What about Dr Aichinger’s question, “Is there convincing evidence that placing condyles in centric relation will harm patients?” Regarding centric relation, as a specialty, we cannot even agree on the definition of centric relation, and it has changed many times over the years. Recall that, in the 1970s, the orthodontic gnathologists, led by Dr Roth, advocated a retruded (posterosuperior) centric relation position, and then they changed their opinion in favor of the more popular anterosuperior centric relation position (and both were considered the correct “seated centric relation” positions of their era). So whatever happened to all those orthodontic patients (including Dr Aichinger’s) who were treated to a retruded centric relation position? Are they all now suffering from postcentric-relation-opathy? Were they retreated to anterosuperior centric relation? This was certainly a blemish for the orthodontic gnathologists who blindly followed a fallacious treatment philosophy. So, contrary to Dr Aichinger’s thinking, there are actually real problems, and harm can come from ignoring the best available evidence in favor of unsupported conjectures and claims. Unfortunately, in orthodontics, our patients pay the price for these unfounded techniques and philosophies.
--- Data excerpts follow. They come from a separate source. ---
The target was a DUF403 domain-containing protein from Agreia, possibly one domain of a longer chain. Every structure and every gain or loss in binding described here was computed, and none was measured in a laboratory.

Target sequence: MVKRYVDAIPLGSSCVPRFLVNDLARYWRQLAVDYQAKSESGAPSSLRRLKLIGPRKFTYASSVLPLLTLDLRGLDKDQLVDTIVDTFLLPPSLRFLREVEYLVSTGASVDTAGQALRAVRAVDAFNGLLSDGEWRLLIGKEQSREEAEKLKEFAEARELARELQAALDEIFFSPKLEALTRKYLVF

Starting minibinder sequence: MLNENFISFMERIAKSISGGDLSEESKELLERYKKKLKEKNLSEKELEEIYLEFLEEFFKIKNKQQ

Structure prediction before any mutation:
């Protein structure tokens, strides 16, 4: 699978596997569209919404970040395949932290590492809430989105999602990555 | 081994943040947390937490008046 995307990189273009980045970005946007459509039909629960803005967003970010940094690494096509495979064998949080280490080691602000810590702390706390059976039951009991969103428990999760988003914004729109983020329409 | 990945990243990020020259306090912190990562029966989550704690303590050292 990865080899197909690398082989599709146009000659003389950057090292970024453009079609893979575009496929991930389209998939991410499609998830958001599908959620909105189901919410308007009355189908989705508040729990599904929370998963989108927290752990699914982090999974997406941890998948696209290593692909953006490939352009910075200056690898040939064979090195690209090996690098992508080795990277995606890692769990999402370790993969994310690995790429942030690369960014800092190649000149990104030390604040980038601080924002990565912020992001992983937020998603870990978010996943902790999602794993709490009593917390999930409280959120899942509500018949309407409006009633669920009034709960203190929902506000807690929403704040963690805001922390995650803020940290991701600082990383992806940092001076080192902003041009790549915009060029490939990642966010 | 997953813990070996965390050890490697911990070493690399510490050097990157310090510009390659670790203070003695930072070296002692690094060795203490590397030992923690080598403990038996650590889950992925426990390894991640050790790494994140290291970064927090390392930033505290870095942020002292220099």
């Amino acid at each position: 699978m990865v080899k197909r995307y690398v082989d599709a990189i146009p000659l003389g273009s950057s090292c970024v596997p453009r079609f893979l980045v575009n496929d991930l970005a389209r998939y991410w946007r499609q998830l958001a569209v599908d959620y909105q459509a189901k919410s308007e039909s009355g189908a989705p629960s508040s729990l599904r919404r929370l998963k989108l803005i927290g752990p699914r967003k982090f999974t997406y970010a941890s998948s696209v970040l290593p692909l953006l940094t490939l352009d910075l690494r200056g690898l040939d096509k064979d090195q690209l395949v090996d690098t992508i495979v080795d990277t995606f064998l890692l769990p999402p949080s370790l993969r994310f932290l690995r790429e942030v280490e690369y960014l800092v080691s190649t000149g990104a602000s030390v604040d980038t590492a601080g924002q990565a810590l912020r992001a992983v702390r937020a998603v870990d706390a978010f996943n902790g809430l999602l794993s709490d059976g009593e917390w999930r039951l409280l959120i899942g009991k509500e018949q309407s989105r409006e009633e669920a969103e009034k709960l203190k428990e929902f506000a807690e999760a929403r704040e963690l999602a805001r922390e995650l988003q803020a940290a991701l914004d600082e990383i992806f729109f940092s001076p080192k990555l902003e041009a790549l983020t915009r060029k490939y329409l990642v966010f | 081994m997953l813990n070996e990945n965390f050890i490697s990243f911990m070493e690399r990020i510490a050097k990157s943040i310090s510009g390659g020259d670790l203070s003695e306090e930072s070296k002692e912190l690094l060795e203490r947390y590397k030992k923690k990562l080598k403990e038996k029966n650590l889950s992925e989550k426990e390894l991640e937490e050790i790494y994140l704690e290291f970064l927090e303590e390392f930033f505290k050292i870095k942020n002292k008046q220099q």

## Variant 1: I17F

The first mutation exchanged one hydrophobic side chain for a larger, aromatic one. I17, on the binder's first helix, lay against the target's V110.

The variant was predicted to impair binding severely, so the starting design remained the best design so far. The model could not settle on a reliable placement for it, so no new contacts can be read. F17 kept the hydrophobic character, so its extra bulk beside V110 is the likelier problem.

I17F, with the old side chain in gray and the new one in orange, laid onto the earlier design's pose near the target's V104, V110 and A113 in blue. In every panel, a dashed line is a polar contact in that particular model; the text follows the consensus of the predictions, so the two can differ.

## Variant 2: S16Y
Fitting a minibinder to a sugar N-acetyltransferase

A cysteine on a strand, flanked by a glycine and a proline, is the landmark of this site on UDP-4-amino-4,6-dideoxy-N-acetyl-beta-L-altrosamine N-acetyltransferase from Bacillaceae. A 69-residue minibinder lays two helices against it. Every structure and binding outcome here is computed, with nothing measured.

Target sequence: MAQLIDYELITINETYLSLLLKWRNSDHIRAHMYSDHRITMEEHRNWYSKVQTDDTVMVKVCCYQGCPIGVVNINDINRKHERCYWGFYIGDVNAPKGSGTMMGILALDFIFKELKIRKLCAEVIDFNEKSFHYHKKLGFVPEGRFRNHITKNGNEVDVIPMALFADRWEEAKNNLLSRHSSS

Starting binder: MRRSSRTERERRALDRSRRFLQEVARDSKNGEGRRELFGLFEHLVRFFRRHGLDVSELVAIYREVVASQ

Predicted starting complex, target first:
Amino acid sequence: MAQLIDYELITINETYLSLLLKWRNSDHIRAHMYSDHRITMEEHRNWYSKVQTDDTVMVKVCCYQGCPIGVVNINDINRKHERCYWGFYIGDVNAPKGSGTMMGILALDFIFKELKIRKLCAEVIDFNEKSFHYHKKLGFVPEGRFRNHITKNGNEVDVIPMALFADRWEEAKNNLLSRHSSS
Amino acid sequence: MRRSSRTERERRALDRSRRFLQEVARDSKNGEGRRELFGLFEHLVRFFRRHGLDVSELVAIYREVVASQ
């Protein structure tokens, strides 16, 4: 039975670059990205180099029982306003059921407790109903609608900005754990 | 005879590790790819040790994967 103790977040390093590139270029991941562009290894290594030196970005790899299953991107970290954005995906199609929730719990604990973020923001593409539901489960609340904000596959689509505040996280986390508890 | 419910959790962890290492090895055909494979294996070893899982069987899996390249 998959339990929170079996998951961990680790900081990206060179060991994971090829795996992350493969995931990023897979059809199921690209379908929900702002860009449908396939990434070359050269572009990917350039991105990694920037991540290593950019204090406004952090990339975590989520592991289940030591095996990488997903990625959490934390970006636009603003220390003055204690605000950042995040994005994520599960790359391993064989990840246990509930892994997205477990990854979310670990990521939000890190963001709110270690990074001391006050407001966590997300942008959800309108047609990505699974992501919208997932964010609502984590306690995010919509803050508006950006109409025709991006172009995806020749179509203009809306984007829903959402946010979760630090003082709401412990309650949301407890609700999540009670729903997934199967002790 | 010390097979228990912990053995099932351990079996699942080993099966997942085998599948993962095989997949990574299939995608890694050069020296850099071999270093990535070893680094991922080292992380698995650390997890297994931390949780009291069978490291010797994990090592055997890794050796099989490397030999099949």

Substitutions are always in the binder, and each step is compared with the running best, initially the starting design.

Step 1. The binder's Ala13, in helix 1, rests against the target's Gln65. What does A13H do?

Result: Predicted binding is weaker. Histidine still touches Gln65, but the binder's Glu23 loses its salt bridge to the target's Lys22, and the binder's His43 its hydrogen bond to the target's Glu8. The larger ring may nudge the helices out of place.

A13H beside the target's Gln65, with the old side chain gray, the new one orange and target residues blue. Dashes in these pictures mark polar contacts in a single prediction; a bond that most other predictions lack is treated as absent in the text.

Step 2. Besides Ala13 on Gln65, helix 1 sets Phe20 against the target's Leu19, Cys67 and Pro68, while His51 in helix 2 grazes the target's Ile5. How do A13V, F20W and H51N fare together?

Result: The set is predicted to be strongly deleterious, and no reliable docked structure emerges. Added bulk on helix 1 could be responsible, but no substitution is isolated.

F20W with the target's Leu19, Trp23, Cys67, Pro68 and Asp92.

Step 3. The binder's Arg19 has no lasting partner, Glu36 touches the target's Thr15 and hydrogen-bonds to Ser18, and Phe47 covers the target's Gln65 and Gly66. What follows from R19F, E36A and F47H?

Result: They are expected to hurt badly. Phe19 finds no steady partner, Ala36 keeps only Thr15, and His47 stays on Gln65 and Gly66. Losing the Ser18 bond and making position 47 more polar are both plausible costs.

And this finally leads us to Dr Aichinger’s statement, which we have heard many times before, “We . . . cannot wait for future research when we treat our patients today.” We have always thought of this statement more as an excuse for ignoring the current best evidence, rather than waiting for future research. Of course, practitioners must treat patients before all the research has been performed, but does this mean that we simply do what “feels” right: some kind of free-for-all attitude toward diagnoses and treatments? Before we get the answers from future research, we must rely on the best available evidence, which currently points away from articulator mountings in orthodontics.